The IEEE 802.15 Task Group 6 has recently issued a new standard, the IEEE 802.15.6 specification, specifically targeted at WBANs [3].Apart from the local sensor interconnection handled by the WBAN, it is important to provide an end-to-end communication bridge between the patient and the healthcare provider. Depending on the application scenario, this task can be accomplished through different technologies, from long-range cellular 3G/4G systems to local deployments of wireless sensor networks (WSNs). The latter solution is very appealing when radio limitations are present, as, for example, in indoor environments with poor cellular coverage (e.g., a hospital ward). Recently, the deployment of ambient WSNs for healthcare applications is being considered in the literature.

Ambient sensors are usually employed to enhance context-awareness, by providing relevant environmental information for the patient’s surroundings [4,5]. However, it is also possible to use the deployed sensors as relays that forward the data collected by the WBAN to the medical server [6,7].The design of efficient medium access control (MAC) protocols and routing techniques is crucial to handle the flow of information through the distribution WSN. The application of random linear network coding (RLNC) [8] over the MAC and network layers has been studied as an innovative way for data dissemination and forwarding, especially in relay networks.
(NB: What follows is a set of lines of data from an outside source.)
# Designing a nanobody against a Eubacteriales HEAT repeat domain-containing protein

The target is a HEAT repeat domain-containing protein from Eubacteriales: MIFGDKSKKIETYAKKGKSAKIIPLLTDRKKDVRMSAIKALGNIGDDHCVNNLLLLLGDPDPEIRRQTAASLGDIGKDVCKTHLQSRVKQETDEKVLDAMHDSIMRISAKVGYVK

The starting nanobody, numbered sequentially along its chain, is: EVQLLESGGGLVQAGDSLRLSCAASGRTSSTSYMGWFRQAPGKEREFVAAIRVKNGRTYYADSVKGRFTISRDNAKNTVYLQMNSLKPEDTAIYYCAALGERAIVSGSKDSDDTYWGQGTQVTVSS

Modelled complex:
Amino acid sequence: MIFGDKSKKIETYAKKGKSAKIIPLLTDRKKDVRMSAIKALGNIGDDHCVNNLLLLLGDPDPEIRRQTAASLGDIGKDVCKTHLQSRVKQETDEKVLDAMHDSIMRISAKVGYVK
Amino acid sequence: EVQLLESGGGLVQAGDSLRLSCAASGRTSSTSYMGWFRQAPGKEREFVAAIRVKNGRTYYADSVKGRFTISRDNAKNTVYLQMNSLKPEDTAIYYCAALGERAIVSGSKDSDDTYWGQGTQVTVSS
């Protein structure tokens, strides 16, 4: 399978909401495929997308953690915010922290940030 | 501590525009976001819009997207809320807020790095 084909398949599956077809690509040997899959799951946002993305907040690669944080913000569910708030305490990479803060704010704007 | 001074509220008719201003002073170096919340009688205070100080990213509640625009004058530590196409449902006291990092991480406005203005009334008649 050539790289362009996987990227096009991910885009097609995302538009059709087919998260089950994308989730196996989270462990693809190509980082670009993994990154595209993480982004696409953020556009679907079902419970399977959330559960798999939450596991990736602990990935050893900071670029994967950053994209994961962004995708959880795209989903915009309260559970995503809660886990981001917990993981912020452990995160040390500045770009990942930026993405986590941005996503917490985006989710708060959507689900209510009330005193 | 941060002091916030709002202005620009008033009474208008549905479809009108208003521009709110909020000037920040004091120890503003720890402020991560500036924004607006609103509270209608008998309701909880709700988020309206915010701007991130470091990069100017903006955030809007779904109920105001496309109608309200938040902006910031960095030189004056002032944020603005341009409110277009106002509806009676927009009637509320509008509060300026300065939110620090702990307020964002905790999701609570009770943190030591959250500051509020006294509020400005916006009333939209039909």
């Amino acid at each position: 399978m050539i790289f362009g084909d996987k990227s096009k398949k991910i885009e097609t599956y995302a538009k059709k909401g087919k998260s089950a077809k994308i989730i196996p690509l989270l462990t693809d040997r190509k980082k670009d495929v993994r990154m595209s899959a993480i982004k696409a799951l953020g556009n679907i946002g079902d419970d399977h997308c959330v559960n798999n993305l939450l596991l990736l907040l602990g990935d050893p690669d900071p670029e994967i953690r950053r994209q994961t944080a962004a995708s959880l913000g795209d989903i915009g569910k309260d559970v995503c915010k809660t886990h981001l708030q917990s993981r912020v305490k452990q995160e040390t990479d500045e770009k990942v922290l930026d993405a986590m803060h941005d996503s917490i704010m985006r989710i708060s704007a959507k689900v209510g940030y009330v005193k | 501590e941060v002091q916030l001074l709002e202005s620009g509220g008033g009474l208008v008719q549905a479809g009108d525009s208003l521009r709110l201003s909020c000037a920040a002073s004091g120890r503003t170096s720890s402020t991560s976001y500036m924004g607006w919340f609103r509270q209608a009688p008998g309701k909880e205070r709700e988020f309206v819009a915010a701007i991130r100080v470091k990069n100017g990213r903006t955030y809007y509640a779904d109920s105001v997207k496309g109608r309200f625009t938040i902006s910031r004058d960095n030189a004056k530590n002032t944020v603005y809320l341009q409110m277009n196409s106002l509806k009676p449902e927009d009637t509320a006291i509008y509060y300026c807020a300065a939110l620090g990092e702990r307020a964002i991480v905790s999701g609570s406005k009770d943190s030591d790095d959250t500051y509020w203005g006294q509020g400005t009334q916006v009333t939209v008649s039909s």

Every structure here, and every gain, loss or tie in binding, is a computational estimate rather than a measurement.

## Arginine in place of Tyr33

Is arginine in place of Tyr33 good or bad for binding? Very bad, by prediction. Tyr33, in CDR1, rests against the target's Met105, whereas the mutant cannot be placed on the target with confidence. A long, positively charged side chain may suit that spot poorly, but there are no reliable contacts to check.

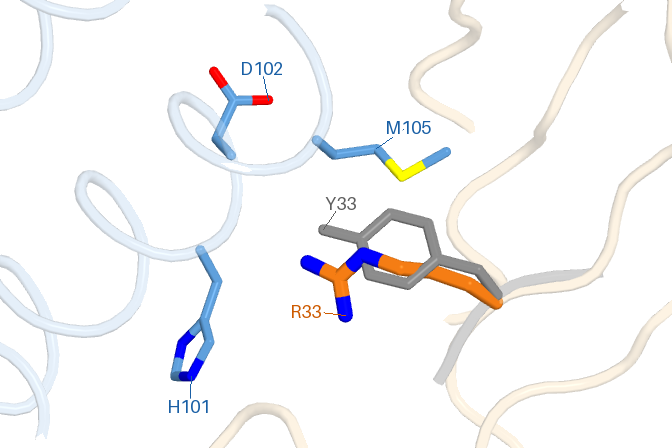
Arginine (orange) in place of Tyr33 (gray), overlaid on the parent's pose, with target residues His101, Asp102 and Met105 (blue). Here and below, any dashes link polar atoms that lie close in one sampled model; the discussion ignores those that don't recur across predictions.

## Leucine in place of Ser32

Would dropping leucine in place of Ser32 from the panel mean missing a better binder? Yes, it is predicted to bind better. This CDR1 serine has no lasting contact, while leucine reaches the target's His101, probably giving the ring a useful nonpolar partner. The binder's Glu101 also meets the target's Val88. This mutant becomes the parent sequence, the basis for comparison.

The main idea behind RLNC is to transmit linear combinations over a block of original data packets, created by multiplying each packet with a random coefficient drawn by a finite Galois field.

For instance, a relay can forward a linear combination of its received packets. Thus, the destination does not need to acknowledge each packet individually, but instead, it has to receive a sufficient number of linearly-independent encoded packets to be able to extract the original information.In the context of relay-assisted WBANs, RLNC techniques are often employed as a means to enhance reliability. The work presented in [9] shows the potential throughput improvement under error-prone channels through the application of RLNC, as a function of the number of redundancy packets, the employed relays and the number of sink nodes. More advanced schemes, such as cooperative diversity coding, where both coded and uncoded data packets Carfilzomib are transmitted, can yield even better results [10].

A tree topology has been assumed in [11], where multiple nodes communicate with the coordinator through a small number of relays. The nodes send their uncoded data to the relays, which, in turn, forward a set of both coded and uncoded packets to the destination. The obtained results show that RLNC can offer higher reliability with respect to traditional redundancy schemes, where multiple retransmissions of uncoded packets take place.